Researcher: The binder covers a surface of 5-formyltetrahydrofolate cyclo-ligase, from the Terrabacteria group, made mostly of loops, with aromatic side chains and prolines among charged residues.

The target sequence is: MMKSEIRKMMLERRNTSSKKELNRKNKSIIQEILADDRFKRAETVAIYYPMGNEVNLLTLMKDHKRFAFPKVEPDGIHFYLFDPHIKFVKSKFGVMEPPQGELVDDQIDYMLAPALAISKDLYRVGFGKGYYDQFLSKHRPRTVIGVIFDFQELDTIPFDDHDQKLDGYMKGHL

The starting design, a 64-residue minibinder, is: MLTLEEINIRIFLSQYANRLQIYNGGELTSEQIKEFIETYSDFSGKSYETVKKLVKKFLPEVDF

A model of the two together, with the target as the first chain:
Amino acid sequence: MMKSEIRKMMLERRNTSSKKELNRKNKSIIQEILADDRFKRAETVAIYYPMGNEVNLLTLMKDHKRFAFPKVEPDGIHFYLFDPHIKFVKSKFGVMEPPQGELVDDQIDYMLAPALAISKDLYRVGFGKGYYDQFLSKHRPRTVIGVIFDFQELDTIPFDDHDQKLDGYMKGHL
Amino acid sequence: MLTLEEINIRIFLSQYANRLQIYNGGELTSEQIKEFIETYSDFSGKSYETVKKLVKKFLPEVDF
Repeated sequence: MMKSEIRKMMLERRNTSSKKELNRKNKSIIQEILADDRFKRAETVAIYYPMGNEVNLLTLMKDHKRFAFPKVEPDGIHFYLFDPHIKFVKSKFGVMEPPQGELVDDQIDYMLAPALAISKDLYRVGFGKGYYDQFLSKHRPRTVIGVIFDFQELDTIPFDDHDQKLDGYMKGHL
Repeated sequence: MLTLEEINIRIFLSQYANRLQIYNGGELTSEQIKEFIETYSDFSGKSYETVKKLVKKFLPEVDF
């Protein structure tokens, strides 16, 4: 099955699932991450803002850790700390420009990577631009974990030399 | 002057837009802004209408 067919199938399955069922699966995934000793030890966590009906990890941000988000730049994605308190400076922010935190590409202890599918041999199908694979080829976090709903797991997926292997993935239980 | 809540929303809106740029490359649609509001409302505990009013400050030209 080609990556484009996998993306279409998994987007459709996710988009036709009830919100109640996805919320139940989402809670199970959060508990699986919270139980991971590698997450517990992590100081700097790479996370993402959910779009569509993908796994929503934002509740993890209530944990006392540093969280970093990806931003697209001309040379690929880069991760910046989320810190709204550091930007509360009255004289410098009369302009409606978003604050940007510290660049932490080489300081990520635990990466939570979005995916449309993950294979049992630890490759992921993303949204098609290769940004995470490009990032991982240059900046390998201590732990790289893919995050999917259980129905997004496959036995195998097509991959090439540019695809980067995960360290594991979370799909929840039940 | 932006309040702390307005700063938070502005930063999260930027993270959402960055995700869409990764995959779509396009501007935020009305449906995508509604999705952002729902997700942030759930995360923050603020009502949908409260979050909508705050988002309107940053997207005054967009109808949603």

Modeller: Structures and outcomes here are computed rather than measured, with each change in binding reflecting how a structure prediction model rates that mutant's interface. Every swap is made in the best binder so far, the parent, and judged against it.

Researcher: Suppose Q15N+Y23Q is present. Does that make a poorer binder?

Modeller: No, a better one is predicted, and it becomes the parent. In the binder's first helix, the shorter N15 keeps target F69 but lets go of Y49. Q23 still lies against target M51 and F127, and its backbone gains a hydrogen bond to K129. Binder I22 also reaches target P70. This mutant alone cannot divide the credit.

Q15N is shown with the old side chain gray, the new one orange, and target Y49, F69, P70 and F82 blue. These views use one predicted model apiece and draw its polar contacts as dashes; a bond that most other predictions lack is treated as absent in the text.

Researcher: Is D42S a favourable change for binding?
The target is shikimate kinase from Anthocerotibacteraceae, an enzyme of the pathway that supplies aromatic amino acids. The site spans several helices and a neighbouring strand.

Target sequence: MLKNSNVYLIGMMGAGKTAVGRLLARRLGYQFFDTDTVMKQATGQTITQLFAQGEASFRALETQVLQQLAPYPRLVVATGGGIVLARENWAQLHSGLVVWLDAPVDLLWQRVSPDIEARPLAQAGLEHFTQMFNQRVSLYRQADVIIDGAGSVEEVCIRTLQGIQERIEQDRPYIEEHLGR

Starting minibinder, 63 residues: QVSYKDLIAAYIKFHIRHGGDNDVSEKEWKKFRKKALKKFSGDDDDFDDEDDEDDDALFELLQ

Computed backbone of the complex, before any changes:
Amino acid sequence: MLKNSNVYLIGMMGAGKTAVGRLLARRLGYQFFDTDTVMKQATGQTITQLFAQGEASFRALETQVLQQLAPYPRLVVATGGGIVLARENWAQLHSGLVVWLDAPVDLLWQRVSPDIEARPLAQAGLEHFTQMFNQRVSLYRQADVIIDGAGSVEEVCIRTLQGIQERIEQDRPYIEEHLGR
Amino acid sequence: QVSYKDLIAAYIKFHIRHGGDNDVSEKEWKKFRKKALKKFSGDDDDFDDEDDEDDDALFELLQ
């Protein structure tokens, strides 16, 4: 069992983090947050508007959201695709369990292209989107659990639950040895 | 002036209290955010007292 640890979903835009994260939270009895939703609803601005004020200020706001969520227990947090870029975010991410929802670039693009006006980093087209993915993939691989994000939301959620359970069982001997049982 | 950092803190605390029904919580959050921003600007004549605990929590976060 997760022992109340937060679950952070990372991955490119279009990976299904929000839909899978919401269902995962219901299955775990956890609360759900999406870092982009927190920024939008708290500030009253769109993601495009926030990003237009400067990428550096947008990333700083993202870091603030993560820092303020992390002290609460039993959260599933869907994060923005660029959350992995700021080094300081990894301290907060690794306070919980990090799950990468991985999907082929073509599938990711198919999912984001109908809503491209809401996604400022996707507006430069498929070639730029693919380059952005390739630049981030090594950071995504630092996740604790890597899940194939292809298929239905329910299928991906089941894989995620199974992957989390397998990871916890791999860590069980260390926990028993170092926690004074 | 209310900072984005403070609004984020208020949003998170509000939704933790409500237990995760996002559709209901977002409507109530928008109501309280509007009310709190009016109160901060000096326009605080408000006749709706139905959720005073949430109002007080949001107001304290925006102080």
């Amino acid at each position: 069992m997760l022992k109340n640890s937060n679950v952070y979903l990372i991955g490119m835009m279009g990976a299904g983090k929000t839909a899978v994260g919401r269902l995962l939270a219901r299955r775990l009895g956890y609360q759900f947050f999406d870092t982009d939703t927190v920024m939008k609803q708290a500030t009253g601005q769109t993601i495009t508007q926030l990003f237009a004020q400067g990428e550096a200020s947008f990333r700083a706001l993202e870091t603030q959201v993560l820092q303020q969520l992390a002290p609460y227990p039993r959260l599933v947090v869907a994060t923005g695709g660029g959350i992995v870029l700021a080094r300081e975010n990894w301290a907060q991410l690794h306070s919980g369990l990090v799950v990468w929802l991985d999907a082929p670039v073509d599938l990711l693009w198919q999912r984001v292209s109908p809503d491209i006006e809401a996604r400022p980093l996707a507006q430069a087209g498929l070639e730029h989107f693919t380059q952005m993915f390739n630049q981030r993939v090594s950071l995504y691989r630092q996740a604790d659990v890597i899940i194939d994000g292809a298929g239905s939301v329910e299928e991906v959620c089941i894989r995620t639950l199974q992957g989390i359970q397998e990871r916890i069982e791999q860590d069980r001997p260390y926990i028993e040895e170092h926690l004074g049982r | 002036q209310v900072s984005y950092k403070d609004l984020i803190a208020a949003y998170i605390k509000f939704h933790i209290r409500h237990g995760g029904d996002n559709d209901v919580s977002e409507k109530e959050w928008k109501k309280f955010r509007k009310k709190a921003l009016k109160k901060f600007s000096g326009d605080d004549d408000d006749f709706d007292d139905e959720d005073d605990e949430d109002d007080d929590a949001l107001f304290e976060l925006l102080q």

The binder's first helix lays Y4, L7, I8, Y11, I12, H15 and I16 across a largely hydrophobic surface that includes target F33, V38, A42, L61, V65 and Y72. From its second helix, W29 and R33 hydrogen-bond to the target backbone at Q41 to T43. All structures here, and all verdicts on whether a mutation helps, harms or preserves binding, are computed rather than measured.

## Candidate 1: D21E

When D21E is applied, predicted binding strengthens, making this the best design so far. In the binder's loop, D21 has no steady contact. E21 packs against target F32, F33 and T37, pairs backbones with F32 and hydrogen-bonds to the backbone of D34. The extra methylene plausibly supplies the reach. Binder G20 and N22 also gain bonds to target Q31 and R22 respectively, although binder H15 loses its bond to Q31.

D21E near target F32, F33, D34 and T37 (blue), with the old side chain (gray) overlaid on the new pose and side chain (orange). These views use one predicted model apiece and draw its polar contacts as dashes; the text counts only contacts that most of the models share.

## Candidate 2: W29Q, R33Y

# # # #

▸ Work instructions: Reprint the data above from the opening line to the line holding "The target sequence", inclusive, and nothing else.

▸ Your solution:
Researcher: The binder covers a surface of 5-formyltetrahydrofolate cyclo-ligase, from the Terrabacteria group, made mostly of loops, with aromatic side chains and prolines among charged residues.

The target sequence is: MMKSEIRKMMLERRNTSSKKELNRKNKSIIQEILADDRFKRAETVAIYYPMGNEVNLLTLMKDHKRFAFPKVEPDGIHFYLFDPHIKFVKSKFGVMEPPQGELVDDQIDYMLAPALAISKDLYRVGFGKGYYDQFLSKHRPRTVIGVIFDFQELDTIPFDDHDQKLDGYMKGHL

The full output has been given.